[[ Source data open ]]
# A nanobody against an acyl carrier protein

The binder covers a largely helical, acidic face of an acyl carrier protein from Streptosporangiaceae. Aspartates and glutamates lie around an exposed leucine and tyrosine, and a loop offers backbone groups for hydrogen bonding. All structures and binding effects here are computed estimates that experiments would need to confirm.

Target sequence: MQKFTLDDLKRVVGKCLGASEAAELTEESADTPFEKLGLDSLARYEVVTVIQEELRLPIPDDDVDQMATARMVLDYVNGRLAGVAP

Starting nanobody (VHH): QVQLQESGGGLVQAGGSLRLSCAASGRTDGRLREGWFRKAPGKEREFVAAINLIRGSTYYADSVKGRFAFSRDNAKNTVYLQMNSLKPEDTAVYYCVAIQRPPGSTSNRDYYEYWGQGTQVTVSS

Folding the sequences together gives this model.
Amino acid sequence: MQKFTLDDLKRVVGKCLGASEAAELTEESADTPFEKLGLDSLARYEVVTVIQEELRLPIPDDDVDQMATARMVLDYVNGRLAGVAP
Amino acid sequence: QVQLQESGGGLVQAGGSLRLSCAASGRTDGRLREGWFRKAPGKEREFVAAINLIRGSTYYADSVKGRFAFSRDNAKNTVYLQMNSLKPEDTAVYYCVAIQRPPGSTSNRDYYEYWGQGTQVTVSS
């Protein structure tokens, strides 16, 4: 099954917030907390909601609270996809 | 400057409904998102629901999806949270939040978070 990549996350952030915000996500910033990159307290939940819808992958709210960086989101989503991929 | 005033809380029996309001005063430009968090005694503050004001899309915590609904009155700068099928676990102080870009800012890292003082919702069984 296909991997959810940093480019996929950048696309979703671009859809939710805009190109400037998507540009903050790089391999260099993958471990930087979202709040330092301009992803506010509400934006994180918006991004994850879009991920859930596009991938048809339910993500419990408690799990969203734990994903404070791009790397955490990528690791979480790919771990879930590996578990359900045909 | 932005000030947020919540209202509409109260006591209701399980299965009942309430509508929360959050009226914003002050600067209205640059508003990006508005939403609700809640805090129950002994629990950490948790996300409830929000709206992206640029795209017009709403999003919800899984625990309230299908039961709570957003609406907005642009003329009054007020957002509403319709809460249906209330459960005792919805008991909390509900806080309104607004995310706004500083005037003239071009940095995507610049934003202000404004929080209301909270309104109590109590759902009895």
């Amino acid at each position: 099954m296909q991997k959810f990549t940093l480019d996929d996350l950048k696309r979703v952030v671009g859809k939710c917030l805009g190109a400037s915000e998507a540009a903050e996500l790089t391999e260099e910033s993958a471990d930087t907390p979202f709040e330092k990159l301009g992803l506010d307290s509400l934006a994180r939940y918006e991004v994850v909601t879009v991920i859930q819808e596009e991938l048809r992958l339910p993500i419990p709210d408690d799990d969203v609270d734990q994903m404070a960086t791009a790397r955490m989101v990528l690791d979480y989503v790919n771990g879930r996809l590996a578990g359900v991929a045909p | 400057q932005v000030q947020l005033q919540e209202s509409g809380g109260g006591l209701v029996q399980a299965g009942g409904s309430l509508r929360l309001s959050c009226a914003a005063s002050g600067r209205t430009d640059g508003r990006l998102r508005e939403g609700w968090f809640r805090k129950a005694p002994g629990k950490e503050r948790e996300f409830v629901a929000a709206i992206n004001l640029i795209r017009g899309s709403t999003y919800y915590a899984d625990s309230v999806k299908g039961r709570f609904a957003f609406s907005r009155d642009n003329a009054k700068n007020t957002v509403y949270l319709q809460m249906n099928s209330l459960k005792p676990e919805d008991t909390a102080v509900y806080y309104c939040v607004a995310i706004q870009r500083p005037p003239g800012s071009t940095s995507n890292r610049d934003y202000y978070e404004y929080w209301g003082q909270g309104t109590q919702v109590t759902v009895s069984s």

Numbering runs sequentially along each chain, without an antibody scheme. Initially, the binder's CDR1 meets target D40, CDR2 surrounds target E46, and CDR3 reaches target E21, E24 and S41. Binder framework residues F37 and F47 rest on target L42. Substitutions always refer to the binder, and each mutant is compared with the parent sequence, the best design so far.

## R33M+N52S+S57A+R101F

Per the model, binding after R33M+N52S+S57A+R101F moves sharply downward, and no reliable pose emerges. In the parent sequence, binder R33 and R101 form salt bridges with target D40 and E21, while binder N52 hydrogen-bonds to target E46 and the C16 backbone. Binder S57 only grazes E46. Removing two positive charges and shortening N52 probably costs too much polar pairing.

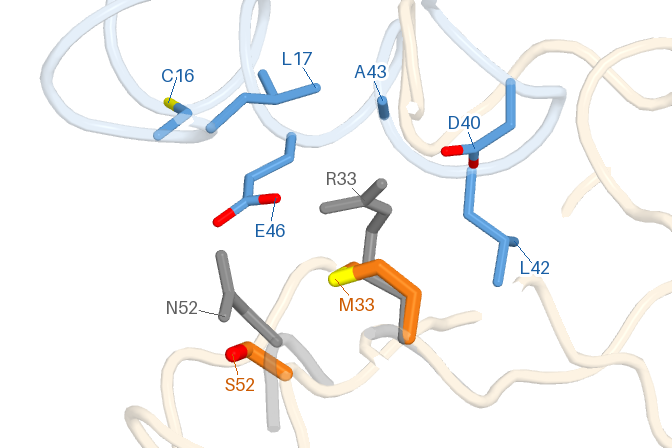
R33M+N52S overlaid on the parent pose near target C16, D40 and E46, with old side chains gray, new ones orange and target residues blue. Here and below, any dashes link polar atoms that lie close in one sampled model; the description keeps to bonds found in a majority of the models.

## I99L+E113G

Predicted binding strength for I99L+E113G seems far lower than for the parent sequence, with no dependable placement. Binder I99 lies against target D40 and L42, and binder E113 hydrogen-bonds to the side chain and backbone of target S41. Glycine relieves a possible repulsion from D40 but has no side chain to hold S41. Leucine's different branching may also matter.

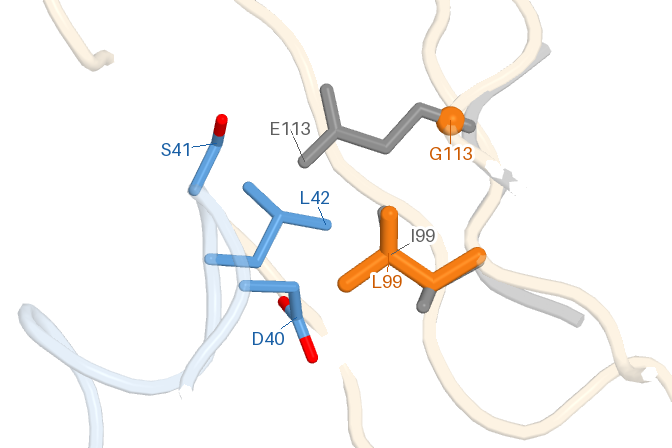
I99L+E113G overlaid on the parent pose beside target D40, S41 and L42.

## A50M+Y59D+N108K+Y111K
[[ Source data closed ]]
Problem to solve ::
Find "Numbering runs sequentially" in the entries above and copy that whole line exactly, then each line after it through the line that contains "Per the model, binding".

Your solution ::
Numbering runs sequentially along each chain, without an antibody scheme. Initially, the binder's CDR1 meets target D40, CDR2 surrounds target E46, and CDR3 reaches target E21, E24 and S41. Binder framework residues F37 and F47 rest on target L42. Substitutions always refer to the binder, and each mutant is compared with the parent sequence, the best design so far.

## R33M+N52S+S57A+R101F

Per the model, binding after R33M+N52S+S57A+R101F moves sharply downward, and no reliable pose emerges. In the parent sequence, binder R33 and R101 form salt bridges with target D40 and E21, while binder N52 hydrogen-bonds to target E46 and the C16 backbone. Binder S57 only grazes E46. Removing two positive charges and shortening N52 probably costs too much polar pairing.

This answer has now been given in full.